Hi, I have recently discovered that my son has been messaging and chatting with a girl , on an app called Discord, that he went to primary school with (now at different high schools) for the last 3 months. I woke up during the night and found him on his ipad. I didnt think to check his ipad as he has been 100% interested in using it for games only, since he got it. I noticed message history and saw extremely inappropriate sexual messaging between (what turns out to be himself and this girl).
Much investigating my myself and I approached him for a chat, after i had disgested the reality of my introverted, intellectual son being involved in this messaging. Explained what I saw and my concerns with it in terms of his age and said we needed to put some boundaries in place for devices, given the highly inappropriate discussions. I wanted to reach out to her parents, but my son and I discussed how he might approach setting boundaries with her if they were to continue messaging. He was very concerned of upsetting her by 'ghosting' her if his devices were removed and we decided to give him a chance to talk to her and he would no longer allow any sexual references in their conversations.

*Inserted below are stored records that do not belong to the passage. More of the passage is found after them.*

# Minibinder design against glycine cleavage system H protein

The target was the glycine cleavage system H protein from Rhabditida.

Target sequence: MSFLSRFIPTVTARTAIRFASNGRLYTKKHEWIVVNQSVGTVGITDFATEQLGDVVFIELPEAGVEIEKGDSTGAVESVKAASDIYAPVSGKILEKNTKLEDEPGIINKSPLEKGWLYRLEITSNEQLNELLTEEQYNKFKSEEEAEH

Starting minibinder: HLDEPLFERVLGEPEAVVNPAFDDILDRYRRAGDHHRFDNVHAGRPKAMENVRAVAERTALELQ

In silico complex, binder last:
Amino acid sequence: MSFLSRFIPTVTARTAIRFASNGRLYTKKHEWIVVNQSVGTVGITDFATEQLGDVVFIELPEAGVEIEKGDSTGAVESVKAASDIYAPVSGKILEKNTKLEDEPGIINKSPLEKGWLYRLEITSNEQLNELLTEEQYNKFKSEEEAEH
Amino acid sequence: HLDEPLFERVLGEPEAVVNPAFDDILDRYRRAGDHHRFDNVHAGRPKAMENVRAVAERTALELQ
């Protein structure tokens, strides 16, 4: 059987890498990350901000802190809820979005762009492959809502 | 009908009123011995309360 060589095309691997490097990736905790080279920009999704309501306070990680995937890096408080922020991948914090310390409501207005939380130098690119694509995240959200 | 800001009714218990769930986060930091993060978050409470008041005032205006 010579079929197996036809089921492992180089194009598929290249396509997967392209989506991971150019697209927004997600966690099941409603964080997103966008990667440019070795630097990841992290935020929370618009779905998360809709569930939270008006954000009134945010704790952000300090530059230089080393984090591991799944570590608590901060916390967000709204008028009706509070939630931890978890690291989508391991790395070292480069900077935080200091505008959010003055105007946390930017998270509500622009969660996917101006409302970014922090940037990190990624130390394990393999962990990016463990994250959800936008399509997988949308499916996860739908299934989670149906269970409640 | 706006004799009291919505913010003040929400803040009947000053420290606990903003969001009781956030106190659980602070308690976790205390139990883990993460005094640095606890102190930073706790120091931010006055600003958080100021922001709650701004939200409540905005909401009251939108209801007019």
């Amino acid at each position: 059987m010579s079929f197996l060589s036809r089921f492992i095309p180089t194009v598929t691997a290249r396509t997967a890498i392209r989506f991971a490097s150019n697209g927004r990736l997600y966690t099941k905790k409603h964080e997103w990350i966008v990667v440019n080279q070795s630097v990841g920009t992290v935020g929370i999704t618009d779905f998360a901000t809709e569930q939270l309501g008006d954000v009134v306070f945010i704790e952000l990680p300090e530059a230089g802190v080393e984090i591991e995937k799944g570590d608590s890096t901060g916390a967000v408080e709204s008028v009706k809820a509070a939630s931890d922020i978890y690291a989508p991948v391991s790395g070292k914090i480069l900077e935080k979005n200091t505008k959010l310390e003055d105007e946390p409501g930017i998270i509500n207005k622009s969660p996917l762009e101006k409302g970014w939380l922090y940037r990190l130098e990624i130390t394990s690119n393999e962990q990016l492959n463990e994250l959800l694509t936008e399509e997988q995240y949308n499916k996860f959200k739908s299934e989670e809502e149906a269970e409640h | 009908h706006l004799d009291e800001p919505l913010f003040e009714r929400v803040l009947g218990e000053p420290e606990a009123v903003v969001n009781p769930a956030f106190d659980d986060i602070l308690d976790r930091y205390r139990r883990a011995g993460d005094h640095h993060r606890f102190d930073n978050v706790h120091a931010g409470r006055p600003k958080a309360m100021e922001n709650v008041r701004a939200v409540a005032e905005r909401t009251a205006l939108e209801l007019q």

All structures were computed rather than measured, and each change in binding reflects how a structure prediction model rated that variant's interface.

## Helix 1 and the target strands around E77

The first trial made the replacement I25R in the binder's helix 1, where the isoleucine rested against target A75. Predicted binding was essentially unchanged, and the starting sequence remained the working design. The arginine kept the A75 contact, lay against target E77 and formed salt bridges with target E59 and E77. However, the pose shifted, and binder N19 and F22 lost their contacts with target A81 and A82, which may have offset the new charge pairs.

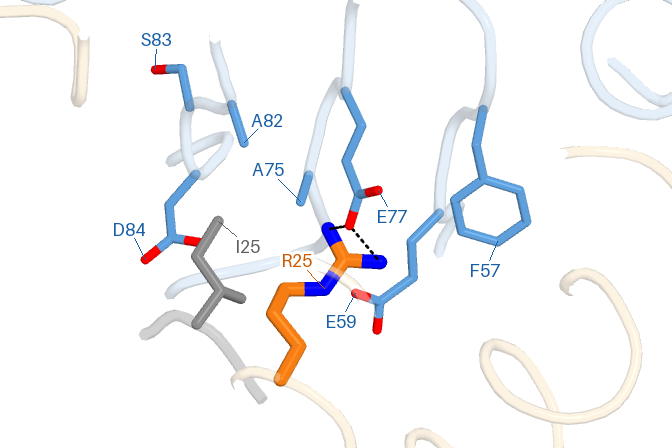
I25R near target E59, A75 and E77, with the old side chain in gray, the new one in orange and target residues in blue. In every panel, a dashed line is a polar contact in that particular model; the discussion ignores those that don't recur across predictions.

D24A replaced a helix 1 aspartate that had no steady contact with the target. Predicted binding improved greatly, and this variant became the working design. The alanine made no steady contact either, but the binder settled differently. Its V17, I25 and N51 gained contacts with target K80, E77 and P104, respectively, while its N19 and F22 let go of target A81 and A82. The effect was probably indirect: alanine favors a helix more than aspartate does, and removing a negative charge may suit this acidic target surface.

i also put a time limit on his ipad and it locks from 10pm until 7am and we agreed that devices (Ipad and phone) would be kept downstairs at night out of his bedroom. I also said I would do the same.

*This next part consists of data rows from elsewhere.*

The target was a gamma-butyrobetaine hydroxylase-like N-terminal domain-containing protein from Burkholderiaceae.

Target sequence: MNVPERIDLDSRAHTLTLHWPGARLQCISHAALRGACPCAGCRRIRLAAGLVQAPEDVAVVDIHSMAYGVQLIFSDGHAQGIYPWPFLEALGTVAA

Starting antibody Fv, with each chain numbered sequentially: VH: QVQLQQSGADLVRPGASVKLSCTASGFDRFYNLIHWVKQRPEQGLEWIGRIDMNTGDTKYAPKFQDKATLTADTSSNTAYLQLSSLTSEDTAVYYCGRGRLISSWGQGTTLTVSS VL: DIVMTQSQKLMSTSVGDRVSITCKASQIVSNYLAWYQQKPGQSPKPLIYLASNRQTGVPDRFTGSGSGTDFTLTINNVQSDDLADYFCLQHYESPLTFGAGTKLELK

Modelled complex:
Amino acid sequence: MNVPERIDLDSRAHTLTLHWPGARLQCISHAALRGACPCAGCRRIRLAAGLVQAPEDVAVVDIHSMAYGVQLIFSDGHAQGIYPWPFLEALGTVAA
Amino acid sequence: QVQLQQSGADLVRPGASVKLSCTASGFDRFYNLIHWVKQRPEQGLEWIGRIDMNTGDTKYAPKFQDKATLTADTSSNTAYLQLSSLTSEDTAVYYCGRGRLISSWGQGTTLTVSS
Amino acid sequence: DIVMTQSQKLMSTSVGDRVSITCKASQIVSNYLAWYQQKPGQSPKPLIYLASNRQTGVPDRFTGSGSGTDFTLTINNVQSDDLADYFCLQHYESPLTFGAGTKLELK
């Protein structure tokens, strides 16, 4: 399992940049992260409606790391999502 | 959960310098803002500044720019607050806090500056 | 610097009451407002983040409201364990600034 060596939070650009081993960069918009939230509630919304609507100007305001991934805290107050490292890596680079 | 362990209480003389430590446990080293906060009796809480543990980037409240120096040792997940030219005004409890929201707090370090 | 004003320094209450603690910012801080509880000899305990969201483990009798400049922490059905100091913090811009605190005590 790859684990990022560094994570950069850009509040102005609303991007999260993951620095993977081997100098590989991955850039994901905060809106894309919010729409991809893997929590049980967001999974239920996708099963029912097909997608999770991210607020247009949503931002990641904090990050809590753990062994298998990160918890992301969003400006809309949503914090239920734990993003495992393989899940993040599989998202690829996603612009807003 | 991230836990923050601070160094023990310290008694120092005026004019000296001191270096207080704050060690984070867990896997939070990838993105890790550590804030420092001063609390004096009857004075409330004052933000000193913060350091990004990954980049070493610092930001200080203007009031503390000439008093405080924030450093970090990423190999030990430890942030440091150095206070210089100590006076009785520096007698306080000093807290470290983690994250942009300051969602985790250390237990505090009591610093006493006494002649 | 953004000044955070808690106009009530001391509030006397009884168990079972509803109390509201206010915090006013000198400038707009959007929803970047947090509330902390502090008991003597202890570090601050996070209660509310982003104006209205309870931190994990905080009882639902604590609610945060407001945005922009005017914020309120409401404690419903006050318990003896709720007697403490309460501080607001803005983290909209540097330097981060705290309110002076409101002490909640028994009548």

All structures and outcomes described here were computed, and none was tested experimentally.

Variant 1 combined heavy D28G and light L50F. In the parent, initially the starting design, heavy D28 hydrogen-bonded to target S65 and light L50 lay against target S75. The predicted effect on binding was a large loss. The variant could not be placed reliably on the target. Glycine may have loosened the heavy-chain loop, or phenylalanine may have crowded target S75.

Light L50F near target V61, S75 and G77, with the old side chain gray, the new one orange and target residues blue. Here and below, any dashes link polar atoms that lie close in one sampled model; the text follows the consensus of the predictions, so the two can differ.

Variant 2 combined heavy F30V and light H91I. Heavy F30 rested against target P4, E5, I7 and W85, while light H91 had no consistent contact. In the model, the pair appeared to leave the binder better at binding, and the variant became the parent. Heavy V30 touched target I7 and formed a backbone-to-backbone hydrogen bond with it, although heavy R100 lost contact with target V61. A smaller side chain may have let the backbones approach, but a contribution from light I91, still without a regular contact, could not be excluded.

ITwo nights have passed and I looked at his phone history and he has managed to sneek his phone to message during the night for both nights as it doesn't have the time lock on it. The message history was probably even worse then originally and this girl is clearly in an family violence situation at home and has clear emotional issues - saying she will get rid of herself etc. and my son it really emotionally invested. She seems to initiate all of the sexual comments, asking him to do things and keeps asking if he loves her and wanting to meet up with him in person (seems to have been all digital contact so far.
I'm super concerned about my son recently starting to lie about little things (such as, "have you have breakfast" -Yes, when he has no real reason to lie) and sneaky behaviour. He tried to get my permission to get the bus to the shopping centre to met his school friend but said it was cancelled when I said I would contact the frisn'd mu yo check. He is an empathetic boy and I;m worried about his emotional welfare and guilty that I was so busy with life over the past few months that I only had time to notice this when I was on holidays.

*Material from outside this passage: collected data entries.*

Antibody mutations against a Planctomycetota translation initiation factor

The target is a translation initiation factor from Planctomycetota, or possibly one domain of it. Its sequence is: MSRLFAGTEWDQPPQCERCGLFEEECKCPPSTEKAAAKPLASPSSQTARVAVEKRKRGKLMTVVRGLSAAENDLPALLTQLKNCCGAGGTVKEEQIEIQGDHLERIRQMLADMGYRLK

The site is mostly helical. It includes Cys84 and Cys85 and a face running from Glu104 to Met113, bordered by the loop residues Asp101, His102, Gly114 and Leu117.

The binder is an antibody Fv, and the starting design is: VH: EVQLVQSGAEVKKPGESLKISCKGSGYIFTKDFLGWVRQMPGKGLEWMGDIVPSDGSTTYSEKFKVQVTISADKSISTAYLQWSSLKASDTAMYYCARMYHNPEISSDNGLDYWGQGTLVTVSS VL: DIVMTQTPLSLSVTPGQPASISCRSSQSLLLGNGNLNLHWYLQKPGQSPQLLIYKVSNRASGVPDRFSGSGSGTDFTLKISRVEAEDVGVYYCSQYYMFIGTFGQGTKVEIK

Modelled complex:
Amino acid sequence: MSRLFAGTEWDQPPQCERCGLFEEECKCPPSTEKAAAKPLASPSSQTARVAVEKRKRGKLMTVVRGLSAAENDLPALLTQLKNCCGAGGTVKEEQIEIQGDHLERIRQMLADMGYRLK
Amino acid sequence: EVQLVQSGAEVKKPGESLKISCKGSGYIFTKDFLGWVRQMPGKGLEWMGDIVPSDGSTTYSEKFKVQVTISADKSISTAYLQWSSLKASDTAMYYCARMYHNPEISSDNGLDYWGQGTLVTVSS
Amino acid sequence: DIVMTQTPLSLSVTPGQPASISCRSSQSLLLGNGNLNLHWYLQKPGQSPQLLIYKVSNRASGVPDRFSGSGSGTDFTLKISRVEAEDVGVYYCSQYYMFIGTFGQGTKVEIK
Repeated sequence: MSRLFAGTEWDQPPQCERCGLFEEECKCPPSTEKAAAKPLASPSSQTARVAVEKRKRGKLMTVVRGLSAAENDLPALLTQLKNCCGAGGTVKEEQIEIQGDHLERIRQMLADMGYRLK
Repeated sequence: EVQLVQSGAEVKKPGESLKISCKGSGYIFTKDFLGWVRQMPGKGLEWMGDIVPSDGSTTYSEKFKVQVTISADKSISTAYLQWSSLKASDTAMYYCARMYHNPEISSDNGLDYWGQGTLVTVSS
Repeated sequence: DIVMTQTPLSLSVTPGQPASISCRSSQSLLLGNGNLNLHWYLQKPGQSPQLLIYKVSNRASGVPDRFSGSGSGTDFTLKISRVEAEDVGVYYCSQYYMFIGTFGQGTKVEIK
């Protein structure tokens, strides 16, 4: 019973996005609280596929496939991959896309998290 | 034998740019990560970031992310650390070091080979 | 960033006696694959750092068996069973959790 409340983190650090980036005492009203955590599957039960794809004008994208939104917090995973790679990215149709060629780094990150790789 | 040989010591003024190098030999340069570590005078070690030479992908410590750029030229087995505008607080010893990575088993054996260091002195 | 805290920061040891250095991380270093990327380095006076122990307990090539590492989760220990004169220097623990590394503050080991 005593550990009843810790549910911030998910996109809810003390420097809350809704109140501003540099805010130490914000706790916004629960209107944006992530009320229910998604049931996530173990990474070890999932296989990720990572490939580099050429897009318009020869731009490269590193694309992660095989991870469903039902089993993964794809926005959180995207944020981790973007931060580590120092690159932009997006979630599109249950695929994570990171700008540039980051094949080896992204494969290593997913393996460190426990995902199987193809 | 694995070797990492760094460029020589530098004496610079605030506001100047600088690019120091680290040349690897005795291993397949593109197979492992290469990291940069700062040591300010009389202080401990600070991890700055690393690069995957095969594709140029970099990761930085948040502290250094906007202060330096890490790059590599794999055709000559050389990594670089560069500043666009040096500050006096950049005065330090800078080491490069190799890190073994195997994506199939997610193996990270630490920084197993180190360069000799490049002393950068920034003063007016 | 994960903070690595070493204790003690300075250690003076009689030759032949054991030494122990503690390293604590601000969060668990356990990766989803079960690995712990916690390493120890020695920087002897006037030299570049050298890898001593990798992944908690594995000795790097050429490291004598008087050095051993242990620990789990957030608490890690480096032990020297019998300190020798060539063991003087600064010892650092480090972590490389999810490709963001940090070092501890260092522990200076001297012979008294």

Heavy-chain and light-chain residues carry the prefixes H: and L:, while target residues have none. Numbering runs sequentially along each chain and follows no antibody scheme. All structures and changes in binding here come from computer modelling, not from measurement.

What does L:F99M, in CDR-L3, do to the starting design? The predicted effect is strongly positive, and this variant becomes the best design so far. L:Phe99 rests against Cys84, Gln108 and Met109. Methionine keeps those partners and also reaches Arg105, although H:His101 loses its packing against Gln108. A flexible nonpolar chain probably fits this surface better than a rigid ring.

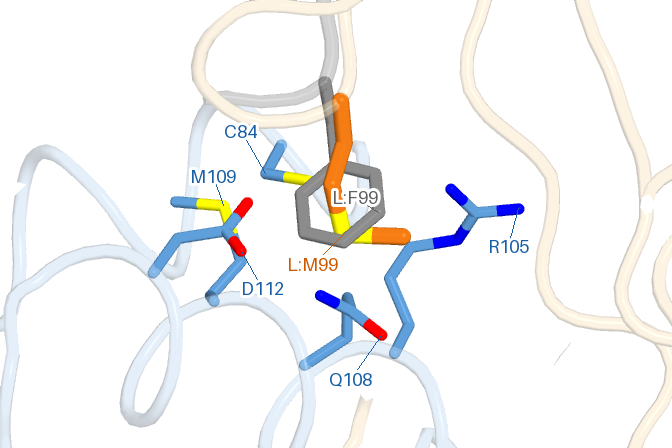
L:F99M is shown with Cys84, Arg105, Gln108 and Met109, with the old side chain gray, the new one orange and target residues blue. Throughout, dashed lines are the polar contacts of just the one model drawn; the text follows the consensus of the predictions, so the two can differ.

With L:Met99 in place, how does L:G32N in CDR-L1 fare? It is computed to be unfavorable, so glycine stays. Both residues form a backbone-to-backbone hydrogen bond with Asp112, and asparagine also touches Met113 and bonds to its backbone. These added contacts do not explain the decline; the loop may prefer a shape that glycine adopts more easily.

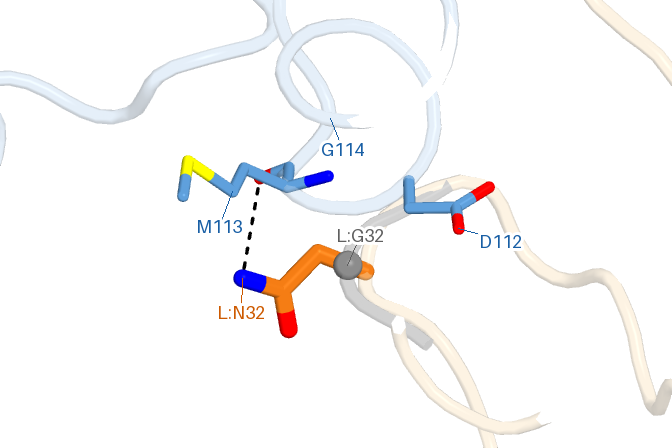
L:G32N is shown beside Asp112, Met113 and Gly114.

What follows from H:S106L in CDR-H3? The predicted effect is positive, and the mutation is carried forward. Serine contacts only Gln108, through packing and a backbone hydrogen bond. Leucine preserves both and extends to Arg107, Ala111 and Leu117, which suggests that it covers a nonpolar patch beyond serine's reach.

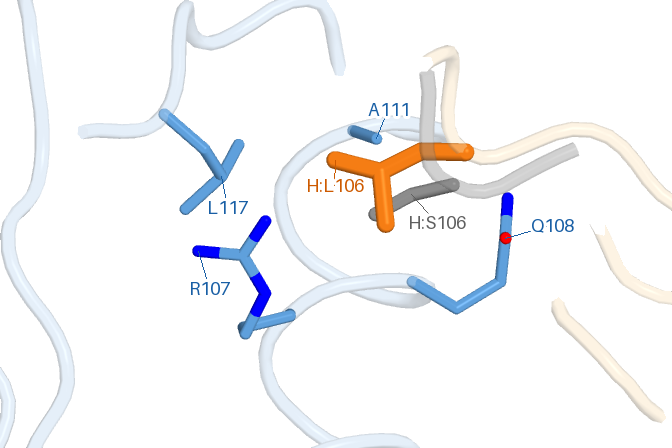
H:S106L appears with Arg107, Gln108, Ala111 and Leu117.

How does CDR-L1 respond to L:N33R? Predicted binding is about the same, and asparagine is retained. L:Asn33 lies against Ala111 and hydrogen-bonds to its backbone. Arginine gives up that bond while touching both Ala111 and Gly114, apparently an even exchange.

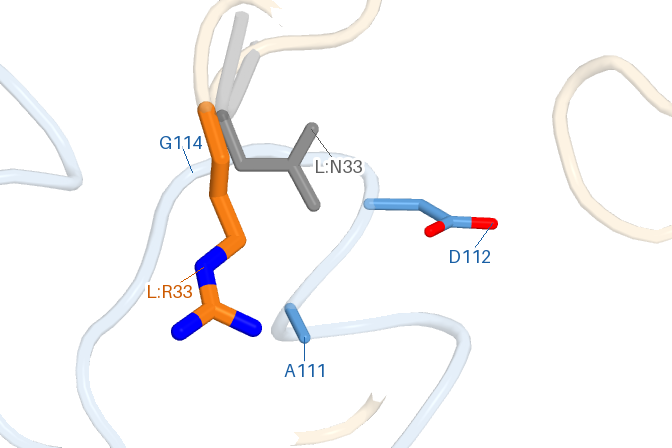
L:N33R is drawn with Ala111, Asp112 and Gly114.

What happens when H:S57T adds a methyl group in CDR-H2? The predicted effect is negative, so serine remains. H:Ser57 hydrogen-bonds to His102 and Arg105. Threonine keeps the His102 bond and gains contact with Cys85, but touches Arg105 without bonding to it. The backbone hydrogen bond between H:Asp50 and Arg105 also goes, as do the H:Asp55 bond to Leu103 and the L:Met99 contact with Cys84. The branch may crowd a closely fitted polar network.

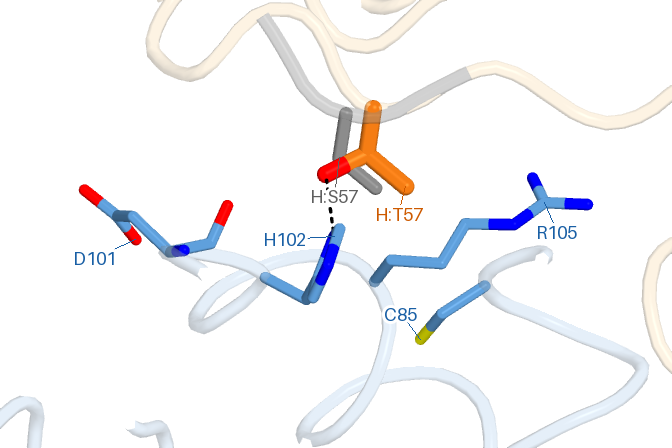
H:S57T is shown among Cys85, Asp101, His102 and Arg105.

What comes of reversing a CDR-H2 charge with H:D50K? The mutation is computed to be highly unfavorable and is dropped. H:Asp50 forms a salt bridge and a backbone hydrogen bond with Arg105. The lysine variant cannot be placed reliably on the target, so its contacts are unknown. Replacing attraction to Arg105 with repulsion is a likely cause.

We have had around 3 good discussions about this (although not today's find) and I tried to show him I wanted to trust him and have to date, but that stopped today and I took both devices and said they are banned!
No idea what to do from here as I don't feel our chats are enough. Don't want to involve Dad as he is highly explosive and I don't want to ruin my relationship with my son when we have just hit the teenage years!
Does anyone relate to this situation or have any advice, please?